Catchments are dynamic, constantly undergoing change be it naturally or due to anthropogenic influences. Changes in land surface conditions such as disturbance due to bushfire or erosion, urbanisation, deforestation or afforestation will affect a catchment's hydrologic regime. Models calibrated to pre-change conditions will lead to biased streamflow predictions, unless the change is explicitly accounted for in the model. A modelling methodology that is capable of adjusting its form (for instance, through time varying parameters) as catchments undergo change is therefore needed. We developed a framework for automatically and objectively detecting time variations in model parameters using Data Assimilation.

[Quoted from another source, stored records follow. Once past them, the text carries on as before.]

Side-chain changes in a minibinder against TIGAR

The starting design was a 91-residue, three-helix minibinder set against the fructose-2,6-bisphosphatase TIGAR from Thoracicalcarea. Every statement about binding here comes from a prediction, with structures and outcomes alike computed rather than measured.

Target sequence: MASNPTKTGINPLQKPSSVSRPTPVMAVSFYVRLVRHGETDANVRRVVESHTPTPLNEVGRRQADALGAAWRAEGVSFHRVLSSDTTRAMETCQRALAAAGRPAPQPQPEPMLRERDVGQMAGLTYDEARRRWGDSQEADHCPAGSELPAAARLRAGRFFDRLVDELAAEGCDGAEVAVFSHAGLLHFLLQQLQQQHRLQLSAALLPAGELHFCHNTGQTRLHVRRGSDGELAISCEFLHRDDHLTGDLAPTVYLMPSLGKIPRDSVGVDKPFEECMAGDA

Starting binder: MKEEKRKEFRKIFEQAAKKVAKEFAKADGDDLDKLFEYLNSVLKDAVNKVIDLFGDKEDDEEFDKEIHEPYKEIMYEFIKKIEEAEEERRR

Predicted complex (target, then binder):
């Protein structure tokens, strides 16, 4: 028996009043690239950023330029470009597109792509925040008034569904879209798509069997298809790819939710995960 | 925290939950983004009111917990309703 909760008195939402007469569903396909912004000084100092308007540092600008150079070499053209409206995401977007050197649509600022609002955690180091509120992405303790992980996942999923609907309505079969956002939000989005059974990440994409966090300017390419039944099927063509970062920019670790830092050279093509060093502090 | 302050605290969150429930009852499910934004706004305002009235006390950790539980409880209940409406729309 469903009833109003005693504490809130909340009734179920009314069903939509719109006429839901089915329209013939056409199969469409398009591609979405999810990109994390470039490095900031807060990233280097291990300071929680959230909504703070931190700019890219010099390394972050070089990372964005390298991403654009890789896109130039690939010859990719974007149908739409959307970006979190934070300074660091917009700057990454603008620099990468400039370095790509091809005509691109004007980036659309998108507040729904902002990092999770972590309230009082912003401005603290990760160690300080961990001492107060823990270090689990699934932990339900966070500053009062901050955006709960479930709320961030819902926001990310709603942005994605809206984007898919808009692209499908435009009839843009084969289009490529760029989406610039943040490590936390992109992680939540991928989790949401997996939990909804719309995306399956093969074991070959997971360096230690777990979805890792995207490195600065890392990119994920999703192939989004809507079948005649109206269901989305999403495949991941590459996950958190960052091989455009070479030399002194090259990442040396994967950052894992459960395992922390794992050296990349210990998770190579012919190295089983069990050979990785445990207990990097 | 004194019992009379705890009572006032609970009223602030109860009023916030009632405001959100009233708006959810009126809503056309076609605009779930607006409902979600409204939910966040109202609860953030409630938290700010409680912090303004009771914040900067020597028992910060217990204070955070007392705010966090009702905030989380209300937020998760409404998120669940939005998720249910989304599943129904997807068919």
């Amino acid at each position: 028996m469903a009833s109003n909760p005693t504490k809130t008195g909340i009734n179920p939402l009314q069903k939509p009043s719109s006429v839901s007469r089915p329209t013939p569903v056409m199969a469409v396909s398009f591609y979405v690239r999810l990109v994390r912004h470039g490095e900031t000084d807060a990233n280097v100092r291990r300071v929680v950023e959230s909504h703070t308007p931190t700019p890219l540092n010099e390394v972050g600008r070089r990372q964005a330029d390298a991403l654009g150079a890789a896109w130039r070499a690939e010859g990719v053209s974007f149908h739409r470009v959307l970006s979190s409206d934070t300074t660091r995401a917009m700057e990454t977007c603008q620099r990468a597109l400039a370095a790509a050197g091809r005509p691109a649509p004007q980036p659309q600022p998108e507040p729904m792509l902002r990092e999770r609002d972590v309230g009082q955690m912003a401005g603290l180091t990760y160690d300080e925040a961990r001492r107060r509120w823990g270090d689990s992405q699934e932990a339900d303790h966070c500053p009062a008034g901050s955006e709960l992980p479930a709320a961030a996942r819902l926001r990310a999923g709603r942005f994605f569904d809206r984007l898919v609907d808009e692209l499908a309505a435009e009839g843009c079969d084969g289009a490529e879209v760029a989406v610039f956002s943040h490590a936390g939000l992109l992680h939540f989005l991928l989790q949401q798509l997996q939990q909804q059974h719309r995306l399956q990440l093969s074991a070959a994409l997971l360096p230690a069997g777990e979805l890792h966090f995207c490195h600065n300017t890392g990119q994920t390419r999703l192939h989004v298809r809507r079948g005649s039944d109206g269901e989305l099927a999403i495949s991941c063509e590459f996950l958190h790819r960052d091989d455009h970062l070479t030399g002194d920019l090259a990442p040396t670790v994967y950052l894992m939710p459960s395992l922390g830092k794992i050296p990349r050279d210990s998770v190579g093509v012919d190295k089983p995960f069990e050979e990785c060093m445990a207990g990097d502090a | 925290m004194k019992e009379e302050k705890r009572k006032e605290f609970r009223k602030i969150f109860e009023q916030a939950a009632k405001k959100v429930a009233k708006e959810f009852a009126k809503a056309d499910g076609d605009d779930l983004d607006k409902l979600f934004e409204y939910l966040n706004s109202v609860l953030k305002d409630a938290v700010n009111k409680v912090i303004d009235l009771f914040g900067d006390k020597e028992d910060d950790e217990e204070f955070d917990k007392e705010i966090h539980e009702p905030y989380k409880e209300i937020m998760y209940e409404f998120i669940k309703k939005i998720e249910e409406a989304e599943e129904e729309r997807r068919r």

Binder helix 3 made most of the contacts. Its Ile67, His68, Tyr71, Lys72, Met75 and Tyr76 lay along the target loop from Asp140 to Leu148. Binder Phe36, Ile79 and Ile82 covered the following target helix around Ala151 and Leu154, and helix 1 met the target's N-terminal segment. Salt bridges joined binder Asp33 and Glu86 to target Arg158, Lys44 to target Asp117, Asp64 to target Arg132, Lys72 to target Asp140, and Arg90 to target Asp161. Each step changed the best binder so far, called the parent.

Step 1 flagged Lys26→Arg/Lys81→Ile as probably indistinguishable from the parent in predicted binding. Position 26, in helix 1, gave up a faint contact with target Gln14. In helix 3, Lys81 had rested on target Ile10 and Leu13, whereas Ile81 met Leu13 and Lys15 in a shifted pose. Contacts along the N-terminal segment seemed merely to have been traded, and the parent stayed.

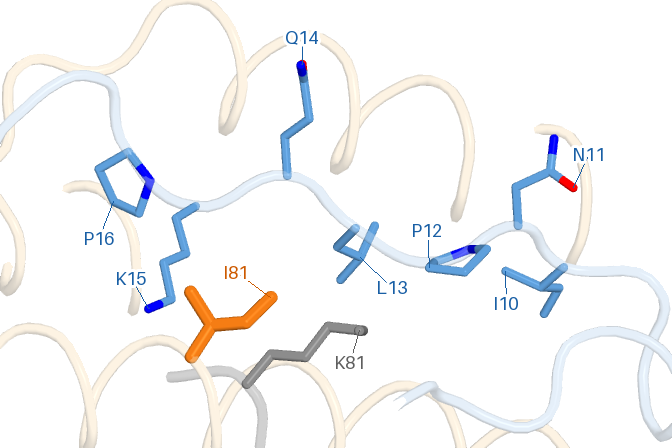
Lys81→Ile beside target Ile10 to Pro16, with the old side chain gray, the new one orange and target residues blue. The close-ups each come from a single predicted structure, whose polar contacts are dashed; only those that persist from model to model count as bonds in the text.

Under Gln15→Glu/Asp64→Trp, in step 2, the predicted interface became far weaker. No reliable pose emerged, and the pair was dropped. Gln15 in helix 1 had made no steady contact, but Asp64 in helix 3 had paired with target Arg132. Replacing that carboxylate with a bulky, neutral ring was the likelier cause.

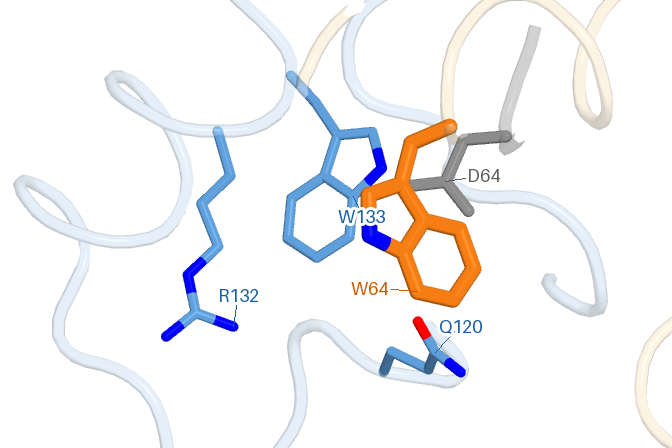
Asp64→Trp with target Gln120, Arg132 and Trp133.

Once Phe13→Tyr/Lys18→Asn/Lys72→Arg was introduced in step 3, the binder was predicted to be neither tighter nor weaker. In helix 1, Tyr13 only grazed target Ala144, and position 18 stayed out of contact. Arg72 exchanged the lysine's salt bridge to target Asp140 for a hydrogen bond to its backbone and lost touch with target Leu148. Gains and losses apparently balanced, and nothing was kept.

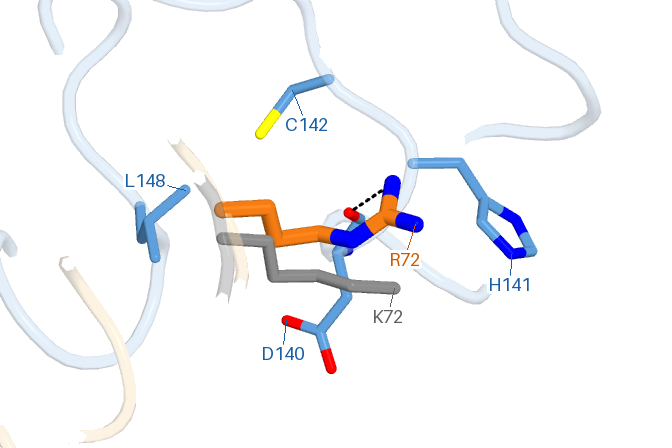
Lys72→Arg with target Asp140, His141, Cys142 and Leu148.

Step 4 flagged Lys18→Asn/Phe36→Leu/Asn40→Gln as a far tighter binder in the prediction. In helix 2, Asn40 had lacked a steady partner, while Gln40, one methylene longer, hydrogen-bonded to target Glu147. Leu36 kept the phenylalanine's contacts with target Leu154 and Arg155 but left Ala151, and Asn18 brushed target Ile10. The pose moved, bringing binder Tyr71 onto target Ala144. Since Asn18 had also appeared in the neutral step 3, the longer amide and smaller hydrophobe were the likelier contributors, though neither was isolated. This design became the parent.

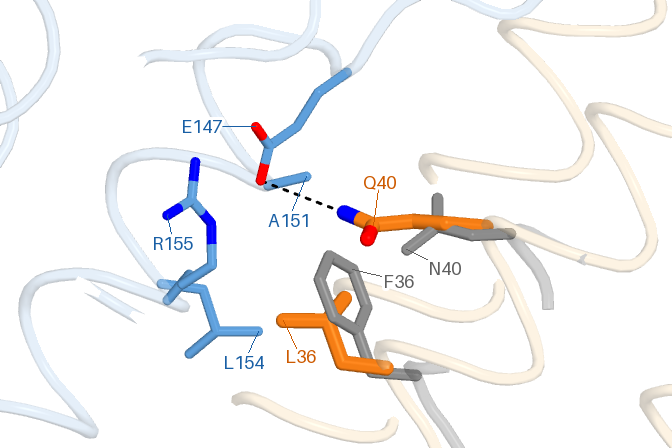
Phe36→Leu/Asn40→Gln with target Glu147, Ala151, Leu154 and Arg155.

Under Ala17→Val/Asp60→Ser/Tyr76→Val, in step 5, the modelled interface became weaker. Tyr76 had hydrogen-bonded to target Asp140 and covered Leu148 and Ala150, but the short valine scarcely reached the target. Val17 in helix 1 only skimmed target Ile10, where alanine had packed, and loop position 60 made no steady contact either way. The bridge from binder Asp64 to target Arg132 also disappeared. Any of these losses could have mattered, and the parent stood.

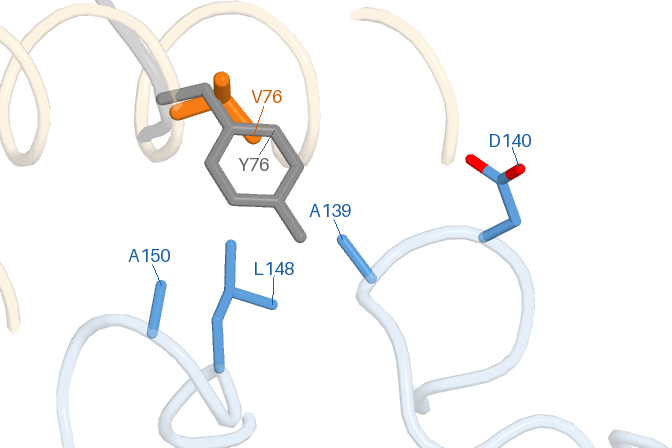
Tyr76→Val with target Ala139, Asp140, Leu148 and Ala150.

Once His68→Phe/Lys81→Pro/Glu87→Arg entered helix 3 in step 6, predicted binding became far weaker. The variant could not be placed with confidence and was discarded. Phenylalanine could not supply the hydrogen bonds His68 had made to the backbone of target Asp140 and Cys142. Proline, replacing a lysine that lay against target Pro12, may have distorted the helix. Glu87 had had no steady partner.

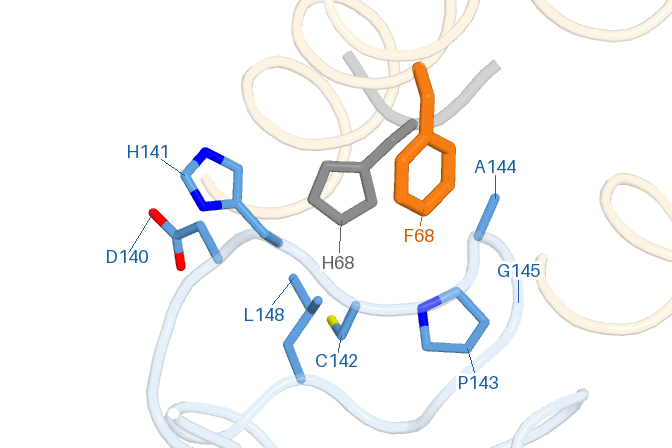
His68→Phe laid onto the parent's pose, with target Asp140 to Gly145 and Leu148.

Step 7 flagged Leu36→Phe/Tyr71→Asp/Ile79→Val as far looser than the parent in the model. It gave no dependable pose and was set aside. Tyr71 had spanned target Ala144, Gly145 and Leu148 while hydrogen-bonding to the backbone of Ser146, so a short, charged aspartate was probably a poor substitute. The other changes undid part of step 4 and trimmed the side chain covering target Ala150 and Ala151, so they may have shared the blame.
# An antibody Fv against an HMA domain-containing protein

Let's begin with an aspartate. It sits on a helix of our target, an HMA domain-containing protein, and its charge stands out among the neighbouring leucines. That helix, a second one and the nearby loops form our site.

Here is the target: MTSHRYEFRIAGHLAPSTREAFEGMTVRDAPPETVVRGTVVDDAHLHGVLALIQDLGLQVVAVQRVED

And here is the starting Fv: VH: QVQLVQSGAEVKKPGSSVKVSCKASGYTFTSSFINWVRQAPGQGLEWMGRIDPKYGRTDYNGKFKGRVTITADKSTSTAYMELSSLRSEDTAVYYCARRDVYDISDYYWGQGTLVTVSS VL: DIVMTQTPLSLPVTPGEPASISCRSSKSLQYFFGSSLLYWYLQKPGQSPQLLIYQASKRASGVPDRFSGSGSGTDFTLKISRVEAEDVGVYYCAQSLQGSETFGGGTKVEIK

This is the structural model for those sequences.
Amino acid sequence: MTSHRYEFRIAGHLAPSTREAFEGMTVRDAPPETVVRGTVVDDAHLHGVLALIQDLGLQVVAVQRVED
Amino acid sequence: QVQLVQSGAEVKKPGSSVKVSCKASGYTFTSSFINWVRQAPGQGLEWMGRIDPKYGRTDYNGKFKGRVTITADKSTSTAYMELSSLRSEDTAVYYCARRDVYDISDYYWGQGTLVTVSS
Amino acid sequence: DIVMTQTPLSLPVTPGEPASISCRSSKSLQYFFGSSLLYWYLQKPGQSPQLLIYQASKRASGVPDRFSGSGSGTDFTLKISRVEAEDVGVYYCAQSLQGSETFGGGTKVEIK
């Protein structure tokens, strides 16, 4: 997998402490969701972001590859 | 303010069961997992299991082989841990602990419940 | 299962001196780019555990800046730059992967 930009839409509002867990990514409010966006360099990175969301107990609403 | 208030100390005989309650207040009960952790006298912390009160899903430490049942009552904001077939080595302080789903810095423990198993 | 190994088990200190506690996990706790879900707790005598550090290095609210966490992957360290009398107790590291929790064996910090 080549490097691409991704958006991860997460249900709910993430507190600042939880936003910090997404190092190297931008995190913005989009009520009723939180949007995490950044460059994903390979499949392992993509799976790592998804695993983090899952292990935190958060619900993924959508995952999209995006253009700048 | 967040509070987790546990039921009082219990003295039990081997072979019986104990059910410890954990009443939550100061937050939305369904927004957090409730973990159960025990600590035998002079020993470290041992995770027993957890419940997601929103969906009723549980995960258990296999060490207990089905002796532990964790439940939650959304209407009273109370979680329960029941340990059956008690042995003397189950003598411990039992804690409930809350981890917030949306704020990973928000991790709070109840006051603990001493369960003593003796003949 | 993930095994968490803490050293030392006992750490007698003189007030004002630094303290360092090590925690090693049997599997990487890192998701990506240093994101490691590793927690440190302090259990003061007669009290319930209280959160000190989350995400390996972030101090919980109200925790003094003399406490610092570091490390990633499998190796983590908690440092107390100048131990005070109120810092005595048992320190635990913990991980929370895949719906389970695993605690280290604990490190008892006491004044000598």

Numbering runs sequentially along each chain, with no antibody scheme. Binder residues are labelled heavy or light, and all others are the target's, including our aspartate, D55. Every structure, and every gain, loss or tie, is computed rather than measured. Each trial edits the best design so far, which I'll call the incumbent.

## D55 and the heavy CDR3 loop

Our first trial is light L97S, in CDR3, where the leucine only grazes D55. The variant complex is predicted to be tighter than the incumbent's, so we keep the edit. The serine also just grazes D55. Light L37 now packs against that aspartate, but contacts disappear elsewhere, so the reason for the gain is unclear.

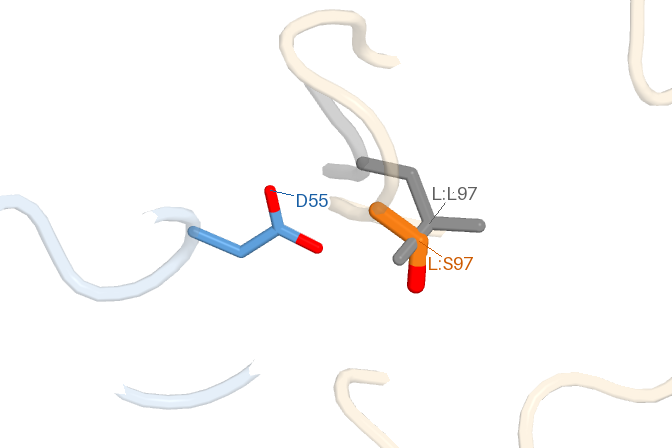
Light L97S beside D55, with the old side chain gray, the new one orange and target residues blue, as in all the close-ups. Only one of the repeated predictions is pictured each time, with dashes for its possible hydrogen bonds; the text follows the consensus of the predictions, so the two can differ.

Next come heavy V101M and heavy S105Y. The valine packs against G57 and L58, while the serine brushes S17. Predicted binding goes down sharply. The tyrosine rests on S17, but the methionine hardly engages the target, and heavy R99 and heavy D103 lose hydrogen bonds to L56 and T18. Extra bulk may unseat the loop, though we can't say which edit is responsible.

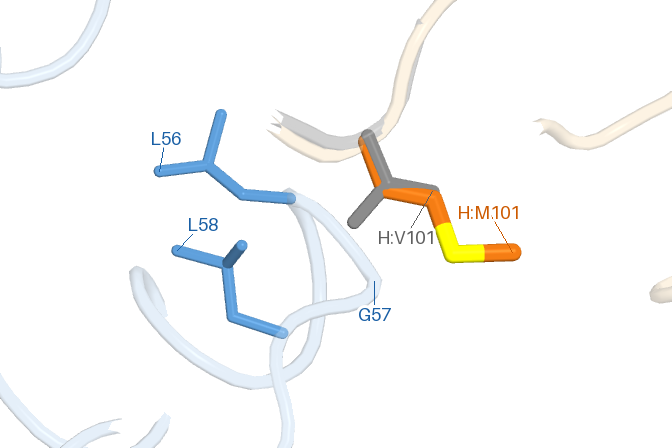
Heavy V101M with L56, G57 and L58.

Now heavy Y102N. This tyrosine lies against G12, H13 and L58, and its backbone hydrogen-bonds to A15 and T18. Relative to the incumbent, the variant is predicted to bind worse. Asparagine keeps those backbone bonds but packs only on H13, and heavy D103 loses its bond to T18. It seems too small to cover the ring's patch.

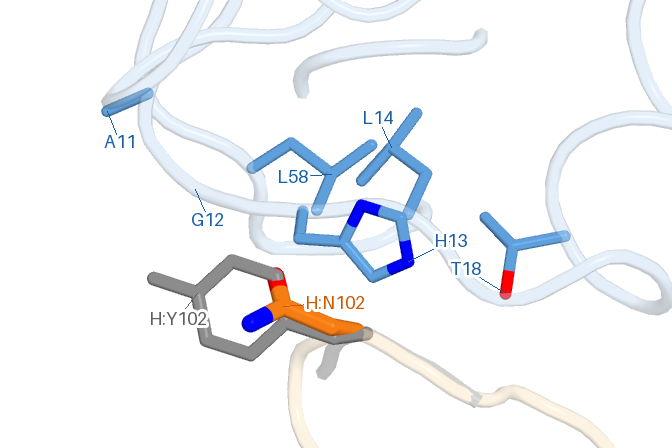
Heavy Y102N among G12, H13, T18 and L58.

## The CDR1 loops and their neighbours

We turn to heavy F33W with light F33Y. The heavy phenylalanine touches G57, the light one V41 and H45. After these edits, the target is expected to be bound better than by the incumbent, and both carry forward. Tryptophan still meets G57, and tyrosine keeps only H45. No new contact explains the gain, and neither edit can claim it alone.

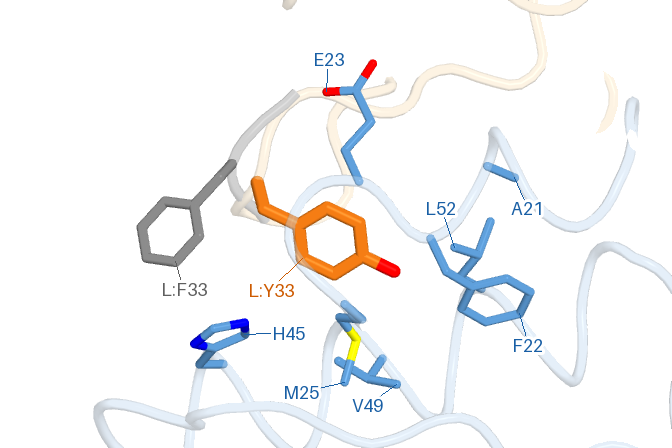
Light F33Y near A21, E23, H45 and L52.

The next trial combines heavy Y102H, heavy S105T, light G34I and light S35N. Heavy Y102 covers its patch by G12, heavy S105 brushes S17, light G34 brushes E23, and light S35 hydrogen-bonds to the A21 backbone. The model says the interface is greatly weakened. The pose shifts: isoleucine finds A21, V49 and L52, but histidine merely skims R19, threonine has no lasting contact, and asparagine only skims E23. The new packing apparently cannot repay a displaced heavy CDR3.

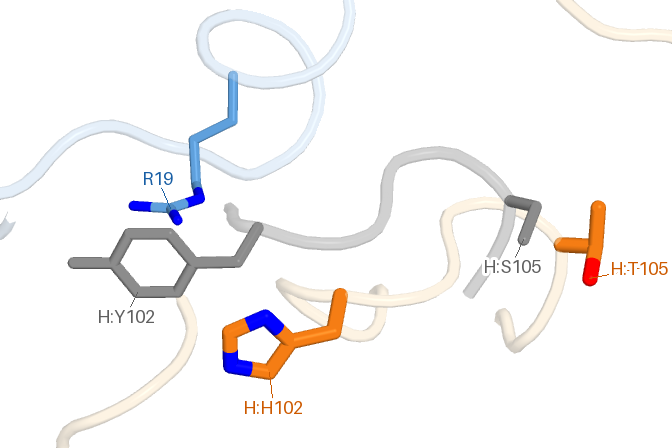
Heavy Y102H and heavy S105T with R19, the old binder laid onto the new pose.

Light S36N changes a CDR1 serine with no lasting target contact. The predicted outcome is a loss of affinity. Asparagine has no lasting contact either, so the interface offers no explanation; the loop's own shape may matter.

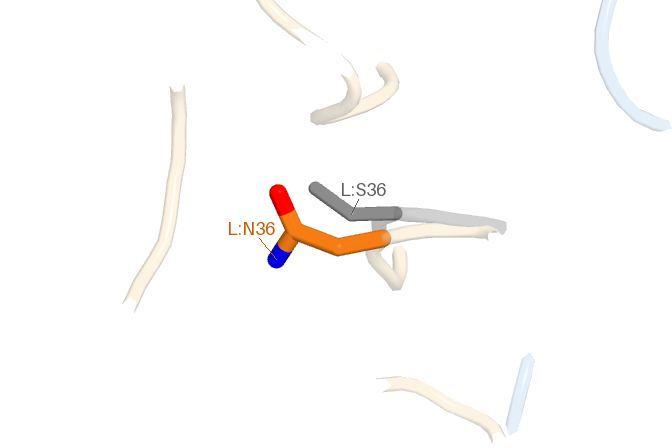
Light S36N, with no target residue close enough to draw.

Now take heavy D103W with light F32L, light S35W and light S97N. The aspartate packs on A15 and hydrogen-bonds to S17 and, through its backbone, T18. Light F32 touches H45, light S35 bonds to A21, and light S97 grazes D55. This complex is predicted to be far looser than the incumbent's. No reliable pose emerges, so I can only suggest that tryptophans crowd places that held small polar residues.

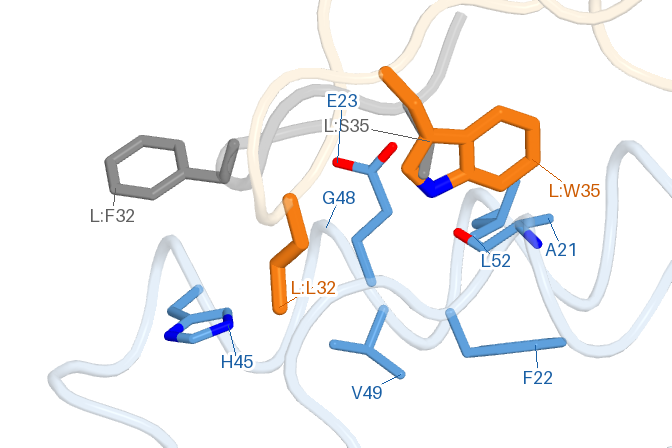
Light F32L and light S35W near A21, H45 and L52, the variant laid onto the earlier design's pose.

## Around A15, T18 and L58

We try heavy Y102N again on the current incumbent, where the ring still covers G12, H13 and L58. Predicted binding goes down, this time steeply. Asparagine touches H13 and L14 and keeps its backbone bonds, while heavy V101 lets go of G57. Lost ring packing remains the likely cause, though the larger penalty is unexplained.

The so called Locally Linear Dual EnKF was previously tested against a range of synthetic case studies and shown to reproduce known temporal variations from assimilating streamflow observations only. In this study, we apply the Locally Linear Dual EnKF to the Wights and Salmon paired catchments in Western Australia. Both were initially forested and monitored for a 3 year period, after which Wights was fully cleared whilst Salmon remained unchanged. The lumped conceptual hydrologic model (PDM) was calibrated over the stationary period and the optimal parameterisation used to initialise the Locally Linear Dual EnKF. Resultant parameter trajectories for the Salmon catchment were relatively stationary, whilst parameters for the Wights catchment were automatically adjusted to produce greater flood peaks, sooner after rainfall, consistent with observations. A significant improvement in both streamflow prediction and catchment soil moisture was obtained with the Locally Linear Dual EnKF, compared to the time invariant parameter case. This application has demonstrated the usefulness of this framework for improving predictions in rapidly changing catchments.